WHAT YOU HAVE TO DO
Look over the material for the string "about". Copy every line where it turns up.

· · · ·

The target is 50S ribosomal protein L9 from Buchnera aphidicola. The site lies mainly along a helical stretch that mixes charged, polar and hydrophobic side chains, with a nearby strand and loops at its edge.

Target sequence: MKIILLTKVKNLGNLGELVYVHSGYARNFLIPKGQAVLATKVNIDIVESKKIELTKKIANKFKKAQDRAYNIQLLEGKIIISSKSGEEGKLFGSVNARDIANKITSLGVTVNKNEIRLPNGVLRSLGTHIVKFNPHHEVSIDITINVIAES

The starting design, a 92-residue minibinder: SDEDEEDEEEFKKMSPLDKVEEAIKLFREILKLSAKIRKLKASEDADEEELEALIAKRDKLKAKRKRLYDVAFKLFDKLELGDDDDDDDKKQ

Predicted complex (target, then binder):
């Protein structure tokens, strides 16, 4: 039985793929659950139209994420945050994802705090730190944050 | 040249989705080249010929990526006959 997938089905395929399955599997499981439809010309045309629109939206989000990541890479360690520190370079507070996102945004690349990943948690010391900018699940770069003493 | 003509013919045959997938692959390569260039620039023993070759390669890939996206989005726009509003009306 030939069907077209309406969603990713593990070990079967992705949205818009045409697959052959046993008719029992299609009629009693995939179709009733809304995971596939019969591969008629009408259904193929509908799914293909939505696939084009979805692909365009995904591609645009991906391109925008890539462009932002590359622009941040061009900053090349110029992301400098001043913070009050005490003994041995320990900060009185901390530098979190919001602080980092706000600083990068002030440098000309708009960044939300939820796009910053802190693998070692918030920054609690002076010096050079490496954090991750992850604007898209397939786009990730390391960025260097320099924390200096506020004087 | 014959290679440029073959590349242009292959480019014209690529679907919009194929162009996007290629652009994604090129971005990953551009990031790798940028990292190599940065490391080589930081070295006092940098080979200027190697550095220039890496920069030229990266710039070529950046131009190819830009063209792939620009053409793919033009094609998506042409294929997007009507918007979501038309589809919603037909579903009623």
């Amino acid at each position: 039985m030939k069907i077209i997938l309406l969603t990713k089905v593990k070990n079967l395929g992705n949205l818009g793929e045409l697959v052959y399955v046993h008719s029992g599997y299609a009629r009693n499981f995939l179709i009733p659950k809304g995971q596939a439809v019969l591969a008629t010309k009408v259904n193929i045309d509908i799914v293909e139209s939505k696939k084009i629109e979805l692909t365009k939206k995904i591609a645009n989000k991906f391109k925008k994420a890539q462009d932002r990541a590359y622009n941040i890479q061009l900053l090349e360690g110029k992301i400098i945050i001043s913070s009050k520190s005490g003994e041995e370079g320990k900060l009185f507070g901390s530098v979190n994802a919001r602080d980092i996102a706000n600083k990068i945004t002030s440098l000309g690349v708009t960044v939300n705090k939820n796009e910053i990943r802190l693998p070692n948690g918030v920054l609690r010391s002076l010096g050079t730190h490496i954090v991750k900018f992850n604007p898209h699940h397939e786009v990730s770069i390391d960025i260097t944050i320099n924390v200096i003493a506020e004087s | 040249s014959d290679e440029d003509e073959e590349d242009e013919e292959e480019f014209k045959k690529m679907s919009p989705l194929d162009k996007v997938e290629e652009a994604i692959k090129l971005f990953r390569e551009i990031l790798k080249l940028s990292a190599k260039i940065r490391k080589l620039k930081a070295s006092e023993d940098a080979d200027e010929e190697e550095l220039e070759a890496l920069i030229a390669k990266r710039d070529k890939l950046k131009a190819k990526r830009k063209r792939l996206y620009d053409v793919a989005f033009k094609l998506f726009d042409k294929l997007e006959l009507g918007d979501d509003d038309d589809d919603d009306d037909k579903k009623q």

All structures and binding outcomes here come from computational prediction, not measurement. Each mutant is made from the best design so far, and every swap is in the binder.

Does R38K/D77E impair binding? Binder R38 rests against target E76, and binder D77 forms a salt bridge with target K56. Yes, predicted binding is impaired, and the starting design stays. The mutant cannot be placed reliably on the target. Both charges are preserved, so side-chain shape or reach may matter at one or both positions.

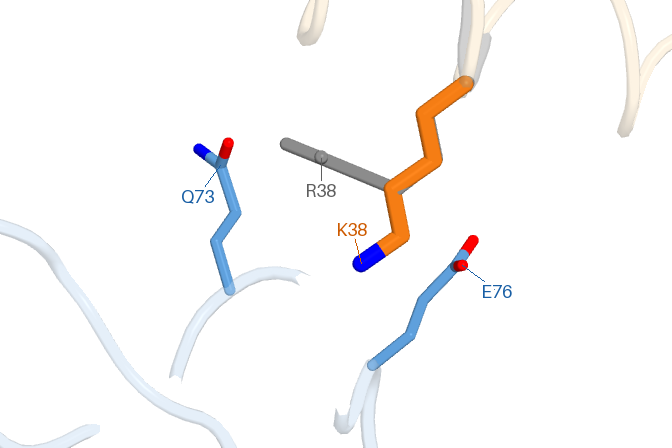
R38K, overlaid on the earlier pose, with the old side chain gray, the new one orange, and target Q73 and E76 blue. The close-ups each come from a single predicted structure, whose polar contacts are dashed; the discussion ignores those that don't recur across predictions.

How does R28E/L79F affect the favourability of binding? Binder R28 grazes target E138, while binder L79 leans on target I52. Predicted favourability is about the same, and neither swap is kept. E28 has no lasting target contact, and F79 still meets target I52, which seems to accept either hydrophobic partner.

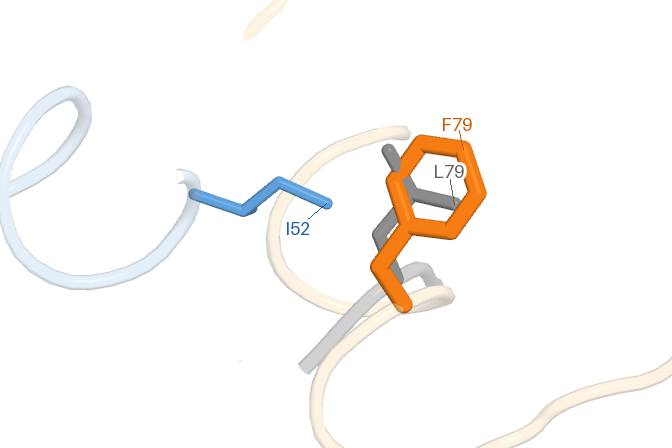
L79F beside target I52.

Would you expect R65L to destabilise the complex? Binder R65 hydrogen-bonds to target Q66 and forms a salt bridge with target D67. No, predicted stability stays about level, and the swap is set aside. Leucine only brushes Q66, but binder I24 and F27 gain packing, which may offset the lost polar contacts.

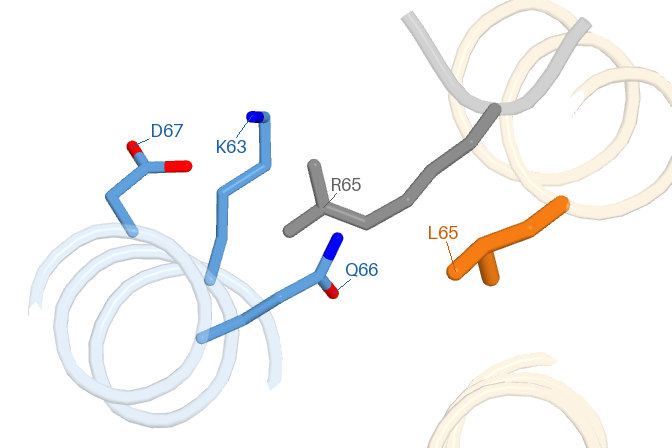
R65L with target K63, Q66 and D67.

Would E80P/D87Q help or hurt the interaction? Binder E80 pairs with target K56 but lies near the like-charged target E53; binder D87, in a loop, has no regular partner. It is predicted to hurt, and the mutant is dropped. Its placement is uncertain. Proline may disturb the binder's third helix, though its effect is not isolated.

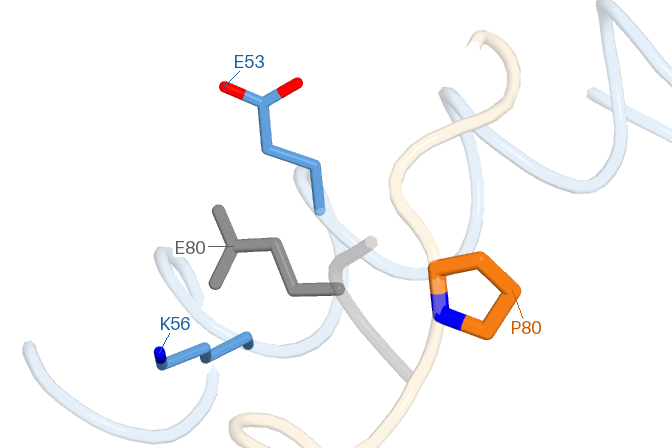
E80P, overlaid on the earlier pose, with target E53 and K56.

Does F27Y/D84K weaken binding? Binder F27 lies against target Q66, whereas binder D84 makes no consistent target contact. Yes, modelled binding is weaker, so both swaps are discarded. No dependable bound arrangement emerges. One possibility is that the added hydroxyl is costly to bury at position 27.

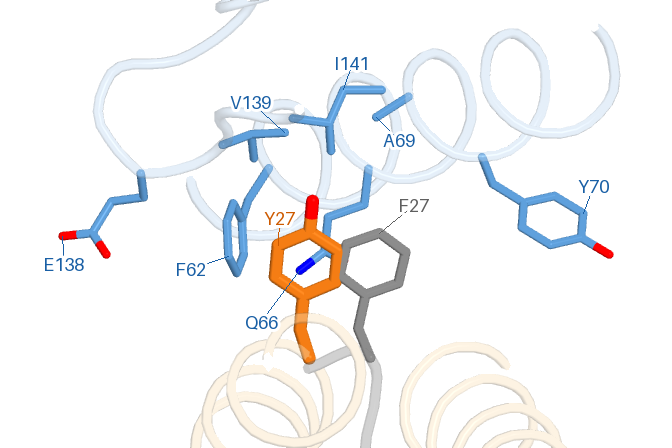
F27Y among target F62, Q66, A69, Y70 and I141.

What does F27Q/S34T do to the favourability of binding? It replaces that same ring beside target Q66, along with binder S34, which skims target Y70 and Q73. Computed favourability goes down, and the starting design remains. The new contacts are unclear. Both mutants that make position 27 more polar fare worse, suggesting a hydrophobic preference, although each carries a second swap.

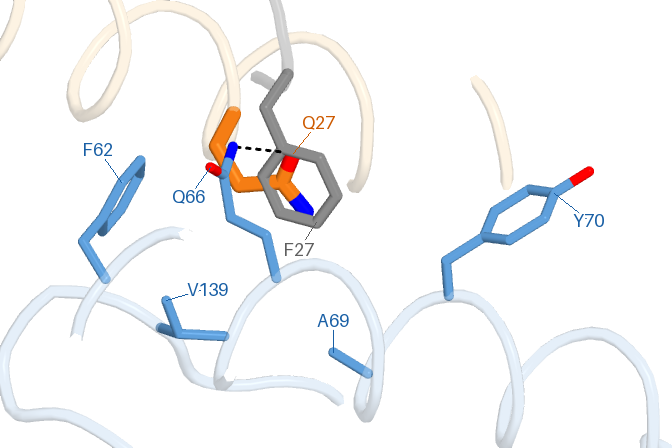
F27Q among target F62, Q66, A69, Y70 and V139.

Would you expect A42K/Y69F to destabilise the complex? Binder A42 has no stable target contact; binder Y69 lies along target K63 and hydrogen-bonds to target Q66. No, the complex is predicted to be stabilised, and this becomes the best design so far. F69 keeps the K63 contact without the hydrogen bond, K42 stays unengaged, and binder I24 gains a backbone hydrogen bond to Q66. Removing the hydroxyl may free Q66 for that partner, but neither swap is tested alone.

· · · ·

WRITTEN SOLUTION
How does R28E/L79F affect the favourability of binding? Binder R28 grazes target E138, while binder L79 leans on target I52. Predicted favourability is about the same, and neither swap is kept. E28 has no lasting target contact, and F79 still meets target I52, which seems to accept either hydrophobic partner.
Would you expect R65L to destabilise the complex? Binder R65 hydrogen-bonds to target Q66 and forms a salt bridge with target D67. No, predicted stability stays about level, and the swap is set aside. Leucine only brushes Q66, but binder I24 and F27 gain packing, which may offset the lost polar contacts.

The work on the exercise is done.